Syaikh Muhammad Abdul Halim Hamid dalam Mawaqif min Hayatil Mursyid mengisahkan, Hasan Al Banna berkunjung ke sebuah desa di Sha’id. Para Ikhwan menggelar acara besar atas kehadirannya tersebut.
Setelah acara berakhir, seorang petani meminta Hasan Al Banna mampir ke rumahnya, sementara jumlah Ikhwan saat itu sangat banyak dan ada banyak janji dan pertemuan.
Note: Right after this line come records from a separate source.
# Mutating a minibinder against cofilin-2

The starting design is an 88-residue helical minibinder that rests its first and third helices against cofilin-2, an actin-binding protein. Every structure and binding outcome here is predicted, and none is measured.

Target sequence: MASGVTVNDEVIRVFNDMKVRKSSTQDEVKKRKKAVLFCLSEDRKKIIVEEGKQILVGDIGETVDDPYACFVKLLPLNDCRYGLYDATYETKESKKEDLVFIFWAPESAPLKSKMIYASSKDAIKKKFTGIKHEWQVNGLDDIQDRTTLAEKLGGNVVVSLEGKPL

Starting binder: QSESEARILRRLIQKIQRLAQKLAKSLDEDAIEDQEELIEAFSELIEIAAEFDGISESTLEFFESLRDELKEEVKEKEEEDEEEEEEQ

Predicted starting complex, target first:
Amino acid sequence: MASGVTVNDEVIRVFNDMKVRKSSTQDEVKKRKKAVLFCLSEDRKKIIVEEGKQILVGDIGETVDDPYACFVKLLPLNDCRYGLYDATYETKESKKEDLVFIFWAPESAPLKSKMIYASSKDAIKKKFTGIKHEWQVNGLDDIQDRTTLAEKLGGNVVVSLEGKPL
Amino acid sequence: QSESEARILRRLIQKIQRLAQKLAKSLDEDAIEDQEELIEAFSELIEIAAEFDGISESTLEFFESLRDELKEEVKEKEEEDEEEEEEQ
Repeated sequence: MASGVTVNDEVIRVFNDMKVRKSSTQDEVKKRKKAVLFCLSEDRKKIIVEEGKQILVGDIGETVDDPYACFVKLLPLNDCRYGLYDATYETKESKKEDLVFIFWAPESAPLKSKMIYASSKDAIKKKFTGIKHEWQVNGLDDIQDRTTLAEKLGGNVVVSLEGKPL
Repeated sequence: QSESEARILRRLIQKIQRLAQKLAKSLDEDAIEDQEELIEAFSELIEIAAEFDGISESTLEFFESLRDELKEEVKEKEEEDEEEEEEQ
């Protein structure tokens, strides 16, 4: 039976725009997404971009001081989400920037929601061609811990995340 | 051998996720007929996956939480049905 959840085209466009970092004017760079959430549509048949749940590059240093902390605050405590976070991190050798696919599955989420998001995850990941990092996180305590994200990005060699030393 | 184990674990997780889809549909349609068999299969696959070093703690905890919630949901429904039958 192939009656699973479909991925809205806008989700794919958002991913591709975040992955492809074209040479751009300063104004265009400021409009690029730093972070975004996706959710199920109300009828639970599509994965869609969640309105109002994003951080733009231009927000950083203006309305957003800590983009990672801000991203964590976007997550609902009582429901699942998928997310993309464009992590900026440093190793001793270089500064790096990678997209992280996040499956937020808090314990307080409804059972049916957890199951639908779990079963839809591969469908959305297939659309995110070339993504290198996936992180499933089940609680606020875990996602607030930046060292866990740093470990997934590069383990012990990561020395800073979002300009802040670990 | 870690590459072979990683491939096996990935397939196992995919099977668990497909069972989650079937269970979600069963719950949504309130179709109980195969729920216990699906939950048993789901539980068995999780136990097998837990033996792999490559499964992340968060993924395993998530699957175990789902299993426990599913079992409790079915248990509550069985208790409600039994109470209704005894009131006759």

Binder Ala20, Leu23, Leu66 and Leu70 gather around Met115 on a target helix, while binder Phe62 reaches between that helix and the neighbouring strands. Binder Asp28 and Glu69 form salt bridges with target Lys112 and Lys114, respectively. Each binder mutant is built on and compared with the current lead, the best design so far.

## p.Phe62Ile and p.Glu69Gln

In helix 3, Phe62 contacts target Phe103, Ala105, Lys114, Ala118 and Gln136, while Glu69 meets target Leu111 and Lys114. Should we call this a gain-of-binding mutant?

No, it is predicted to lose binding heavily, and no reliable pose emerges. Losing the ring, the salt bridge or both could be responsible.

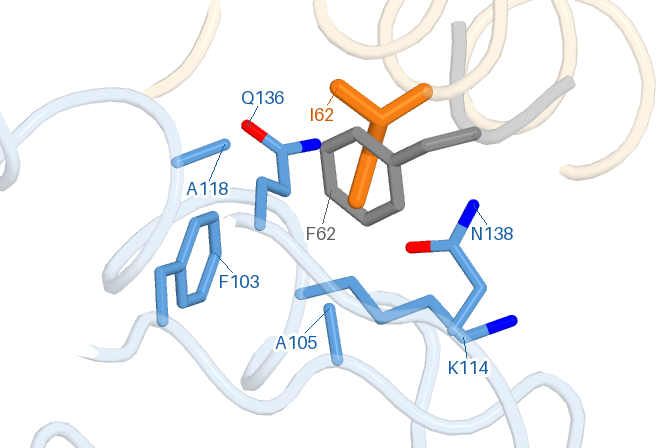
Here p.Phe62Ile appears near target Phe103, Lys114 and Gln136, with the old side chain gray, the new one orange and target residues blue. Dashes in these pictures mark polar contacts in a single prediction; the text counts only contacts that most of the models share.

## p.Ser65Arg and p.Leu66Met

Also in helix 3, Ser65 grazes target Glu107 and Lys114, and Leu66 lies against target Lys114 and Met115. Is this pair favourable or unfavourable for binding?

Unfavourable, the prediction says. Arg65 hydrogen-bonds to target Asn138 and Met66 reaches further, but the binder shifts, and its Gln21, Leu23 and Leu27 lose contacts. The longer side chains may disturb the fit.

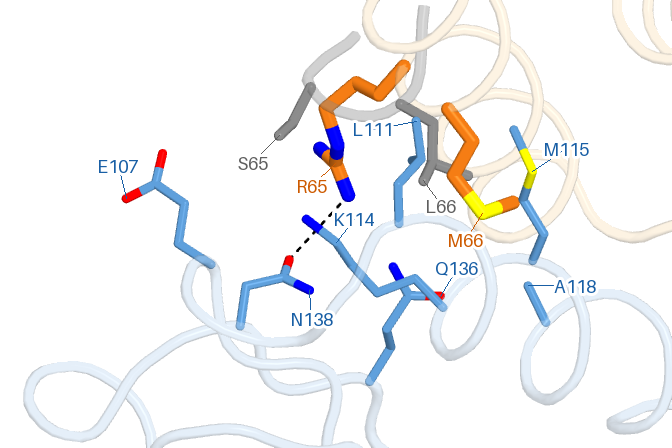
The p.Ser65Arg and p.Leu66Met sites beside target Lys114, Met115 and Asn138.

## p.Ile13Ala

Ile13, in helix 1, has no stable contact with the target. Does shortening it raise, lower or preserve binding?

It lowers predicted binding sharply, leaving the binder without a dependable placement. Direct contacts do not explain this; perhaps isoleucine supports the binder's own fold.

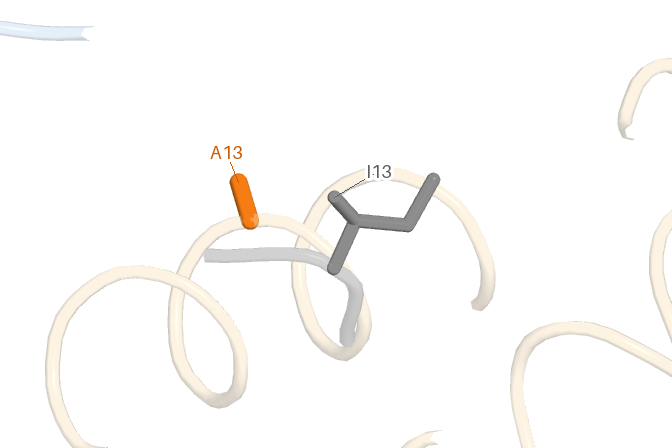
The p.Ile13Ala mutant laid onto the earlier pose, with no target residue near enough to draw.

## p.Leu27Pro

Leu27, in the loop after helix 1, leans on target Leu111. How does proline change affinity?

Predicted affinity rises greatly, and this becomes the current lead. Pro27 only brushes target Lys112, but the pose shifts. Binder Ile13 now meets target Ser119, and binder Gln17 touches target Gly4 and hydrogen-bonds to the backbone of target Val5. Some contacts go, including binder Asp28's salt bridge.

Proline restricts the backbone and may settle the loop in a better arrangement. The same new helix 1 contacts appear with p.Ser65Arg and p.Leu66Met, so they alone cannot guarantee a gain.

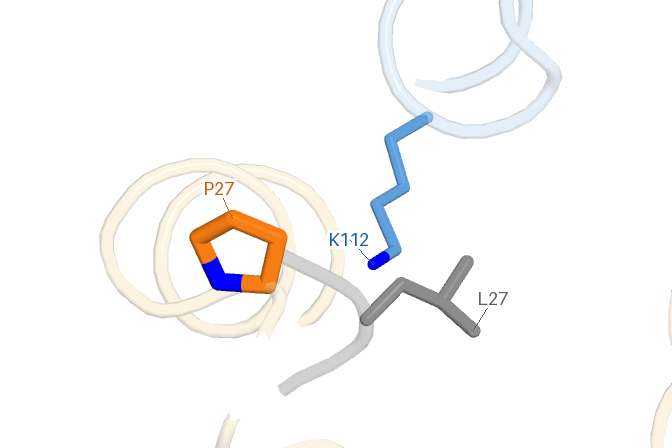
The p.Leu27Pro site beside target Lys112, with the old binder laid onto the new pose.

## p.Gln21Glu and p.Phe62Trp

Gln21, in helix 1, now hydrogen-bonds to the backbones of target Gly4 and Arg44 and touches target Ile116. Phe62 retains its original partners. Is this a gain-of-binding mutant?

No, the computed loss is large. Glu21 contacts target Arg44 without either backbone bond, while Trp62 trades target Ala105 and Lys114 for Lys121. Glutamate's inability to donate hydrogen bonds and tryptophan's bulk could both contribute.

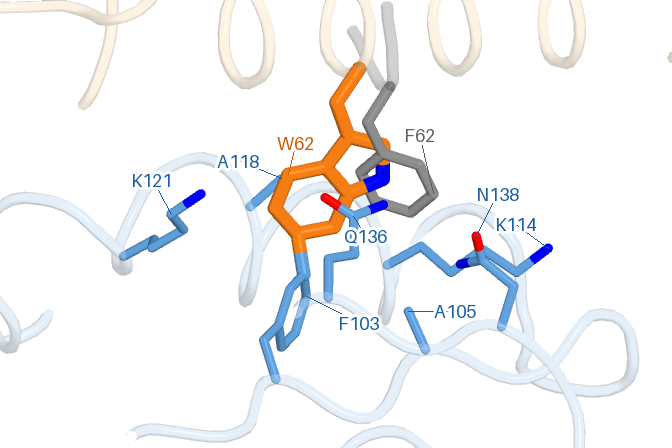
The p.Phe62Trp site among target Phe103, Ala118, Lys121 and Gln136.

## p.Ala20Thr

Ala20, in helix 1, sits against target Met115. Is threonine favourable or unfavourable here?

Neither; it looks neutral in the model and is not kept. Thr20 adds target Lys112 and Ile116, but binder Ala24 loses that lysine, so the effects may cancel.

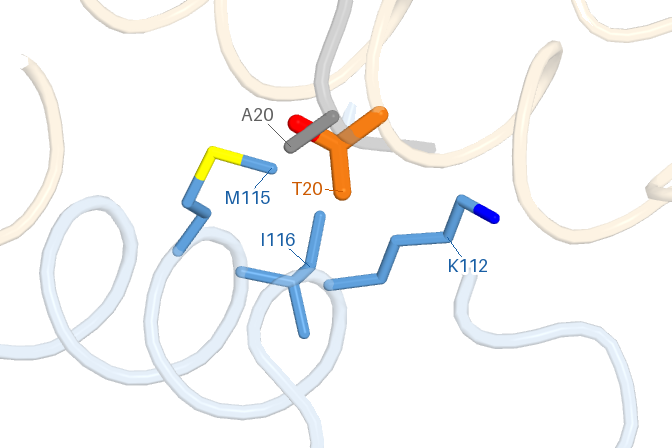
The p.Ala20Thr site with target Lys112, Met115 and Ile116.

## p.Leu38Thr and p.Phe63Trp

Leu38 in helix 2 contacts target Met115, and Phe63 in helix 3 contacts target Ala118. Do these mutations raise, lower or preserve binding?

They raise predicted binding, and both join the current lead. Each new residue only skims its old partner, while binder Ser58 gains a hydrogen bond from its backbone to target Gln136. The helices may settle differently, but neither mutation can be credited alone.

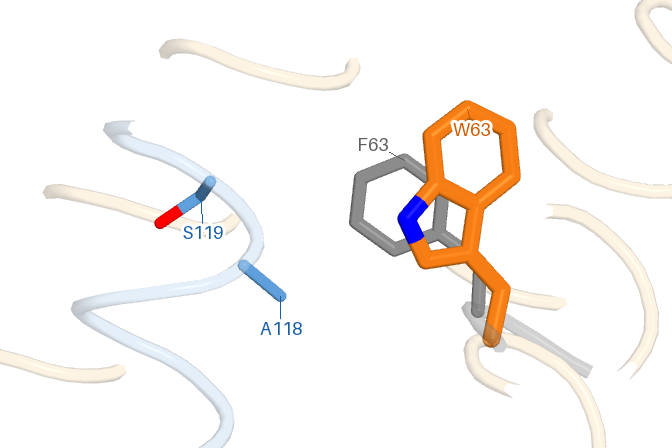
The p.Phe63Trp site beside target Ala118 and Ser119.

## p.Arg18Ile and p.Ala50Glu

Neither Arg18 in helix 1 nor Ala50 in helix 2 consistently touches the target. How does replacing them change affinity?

Tapi petani itu tetap mendesaknya.
Hasan Al Banna pun mengabulkan permintaan petani itu dengan syarat datang sendirian saja dan tidak ada hidangan kecuali secangkir minuman saja.
Petani itu mengantar Hasan Al Banna ke rumahnya dengan hati gembira dan meminta kepada istrinya agar menyiapkan secangkir teh secepatnya.
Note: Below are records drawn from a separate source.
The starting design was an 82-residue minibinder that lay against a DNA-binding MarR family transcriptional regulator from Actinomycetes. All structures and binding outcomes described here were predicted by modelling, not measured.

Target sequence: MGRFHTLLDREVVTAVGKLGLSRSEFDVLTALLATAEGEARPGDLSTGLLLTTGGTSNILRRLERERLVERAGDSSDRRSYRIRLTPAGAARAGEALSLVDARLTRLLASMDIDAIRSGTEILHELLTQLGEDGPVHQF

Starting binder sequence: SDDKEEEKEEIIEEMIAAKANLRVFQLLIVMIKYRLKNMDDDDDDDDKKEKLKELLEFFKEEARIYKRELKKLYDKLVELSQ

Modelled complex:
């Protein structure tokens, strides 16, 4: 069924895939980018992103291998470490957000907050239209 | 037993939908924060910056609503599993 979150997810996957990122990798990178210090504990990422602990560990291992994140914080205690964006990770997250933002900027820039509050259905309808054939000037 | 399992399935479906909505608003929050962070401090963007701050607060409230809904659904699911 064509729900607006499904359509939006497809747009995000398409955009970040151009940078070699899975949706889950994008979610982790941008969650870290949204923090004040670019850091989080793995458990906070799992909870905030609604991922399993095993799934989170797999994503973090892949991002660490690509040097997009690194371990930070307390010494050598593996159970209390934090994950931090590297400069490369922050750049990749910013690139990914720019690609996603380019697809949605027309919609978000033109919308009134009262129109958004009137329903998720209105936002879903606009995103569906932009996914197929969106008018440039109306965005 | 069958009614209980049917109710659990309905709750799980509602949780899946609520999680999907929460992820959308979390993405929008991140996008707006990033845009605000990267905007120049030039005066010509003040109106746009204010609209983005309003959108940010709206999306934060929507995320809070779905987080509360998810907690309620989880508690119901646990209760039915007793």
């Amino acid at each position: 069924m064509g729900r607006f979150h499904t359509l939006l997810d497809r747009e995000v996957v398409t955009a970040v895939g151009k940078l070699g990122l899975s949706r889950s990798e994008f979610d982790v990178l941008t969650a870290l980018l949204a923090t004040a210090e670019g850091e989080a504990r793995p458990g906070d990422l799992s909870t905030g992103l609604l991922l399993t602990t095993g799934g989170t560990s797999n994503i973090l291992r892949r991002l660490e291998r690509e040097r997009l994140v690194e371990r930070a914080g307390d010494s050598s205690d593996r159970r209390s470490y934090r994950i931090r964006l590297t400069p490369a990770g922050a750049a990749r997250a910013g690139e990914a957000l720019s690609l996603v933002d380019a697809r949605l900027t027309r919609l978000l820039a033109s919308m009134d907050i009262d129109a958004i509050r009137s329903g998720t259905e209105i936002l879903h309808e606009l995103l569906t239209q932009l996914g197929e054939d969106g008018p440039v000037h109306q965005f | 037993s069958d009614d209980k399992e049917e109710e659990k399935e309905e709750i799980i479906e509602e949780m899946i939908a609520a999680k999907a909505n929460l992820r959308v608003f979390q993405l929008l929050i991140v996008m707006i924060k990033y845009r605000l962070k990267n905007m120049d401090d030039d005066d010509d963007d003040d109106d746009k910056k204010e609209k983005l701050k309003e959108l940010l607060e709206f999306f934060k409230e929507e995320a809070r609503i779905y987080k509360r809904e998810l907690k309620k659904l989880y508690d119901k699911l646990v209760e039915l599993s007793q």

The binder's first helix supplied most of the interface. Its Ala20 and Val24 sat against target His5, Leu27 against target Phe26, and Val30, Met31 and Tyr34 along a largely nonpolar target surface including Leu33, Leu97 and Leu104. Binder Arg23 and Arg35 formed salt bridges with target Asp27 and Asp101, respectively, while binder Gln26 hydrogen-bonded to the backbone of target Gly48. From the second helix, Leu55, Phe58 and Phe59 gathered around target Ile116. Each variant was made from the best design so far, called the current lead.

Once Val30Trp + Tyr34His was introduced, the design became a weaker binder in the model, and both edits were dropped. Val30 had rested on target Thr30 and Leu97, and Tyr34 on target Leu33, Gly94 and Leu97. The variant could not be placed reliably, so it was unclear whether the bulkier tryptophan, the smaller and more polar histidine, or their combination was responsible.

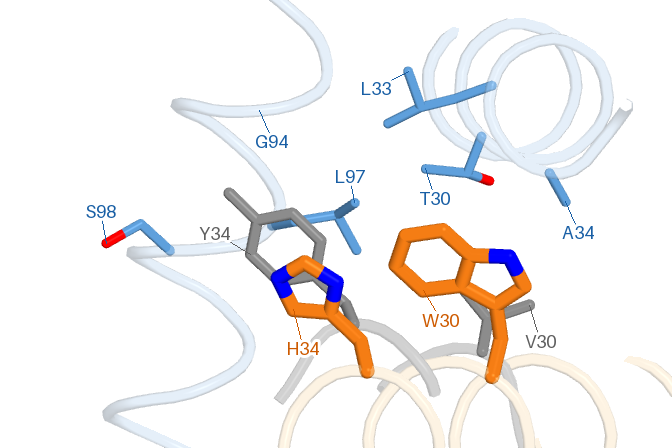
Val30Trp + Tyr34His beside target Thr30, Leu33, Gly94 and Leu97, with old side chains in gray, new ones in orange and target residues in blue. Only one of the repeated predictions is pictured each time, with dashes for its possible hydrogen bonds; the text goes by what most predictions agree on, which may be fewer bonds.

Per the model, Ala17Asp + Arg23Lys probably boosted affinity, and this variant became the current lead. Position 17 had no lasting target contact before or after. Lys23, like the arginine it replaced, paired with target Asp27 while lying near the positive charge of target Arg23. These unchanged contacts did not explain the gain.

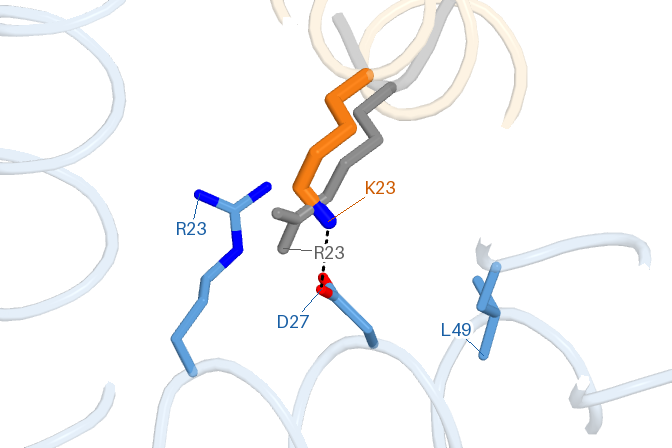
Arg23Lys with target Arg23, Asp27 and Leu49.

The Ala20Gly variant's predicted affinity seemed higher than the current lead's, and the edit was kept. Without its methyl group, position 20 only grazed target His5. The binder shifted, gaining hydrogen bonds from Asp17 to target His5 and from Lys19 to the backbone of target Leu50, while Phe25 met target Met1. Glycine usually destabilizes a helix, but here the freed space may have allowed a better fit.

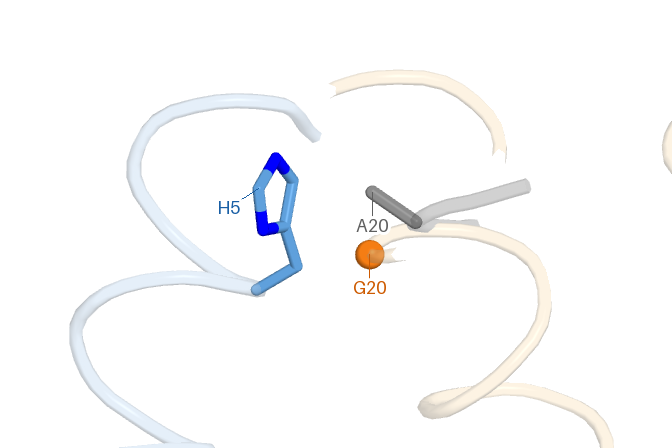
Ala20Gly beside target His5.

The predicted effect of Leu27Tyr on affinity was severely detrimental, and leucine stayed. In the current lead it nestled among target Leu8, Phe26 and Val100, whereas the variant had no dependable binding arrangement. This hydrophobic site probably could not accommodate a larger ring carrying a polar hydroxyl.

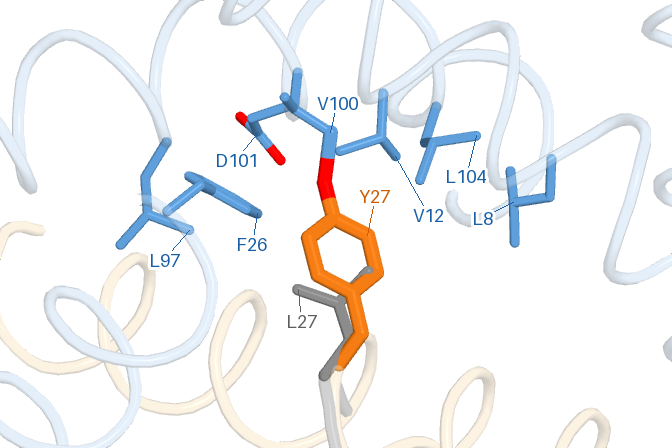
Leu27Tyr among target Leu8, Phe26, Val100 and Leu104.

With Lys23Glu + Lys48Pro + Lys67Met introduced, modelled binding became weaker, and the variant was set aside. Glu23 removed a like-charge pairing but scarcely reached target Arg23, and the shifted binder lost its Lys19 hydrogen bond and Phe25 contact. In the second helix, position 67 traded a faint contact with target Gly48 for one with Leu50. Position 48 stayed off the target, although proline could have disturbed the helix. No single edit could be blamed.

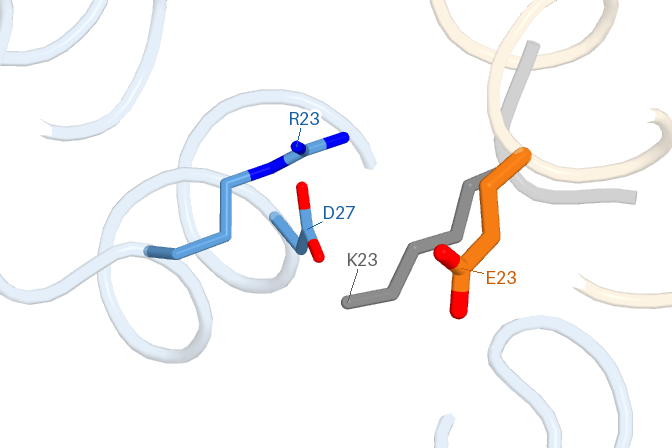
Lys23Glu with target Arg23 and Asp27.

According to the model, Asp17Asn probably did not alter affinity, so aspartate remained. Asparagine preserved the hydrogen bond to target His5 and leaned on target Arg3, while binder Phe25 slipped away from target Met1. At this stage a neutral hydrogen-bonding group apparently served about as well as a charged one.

Orang itu merasa senang dan Hasan Al Banna pun meminum tehnya. Setiap kali menyeruput tehnya, Hasan Al Banna tersenyum, hingga petani itu merasa senang.
Ketika kunjungan telah selesai, Hasan Al Banna kembali kepada para Ikhwan yang telah menunggunya. Petani itu mengantarnya dengan gembira.
Kemudian petani itu kembali ke rumahnya dengan cepat dan mengambil cangkir teh tadi untuk meminum sisanya. Namun, ia tidak mendapati kecuali bekas-bekasnya.
Ia memaksa menyeruput teh bekas minum Hasan Al Banna tadi. Namun ia terkejut, karena teh itu terasa asin, bukan manis!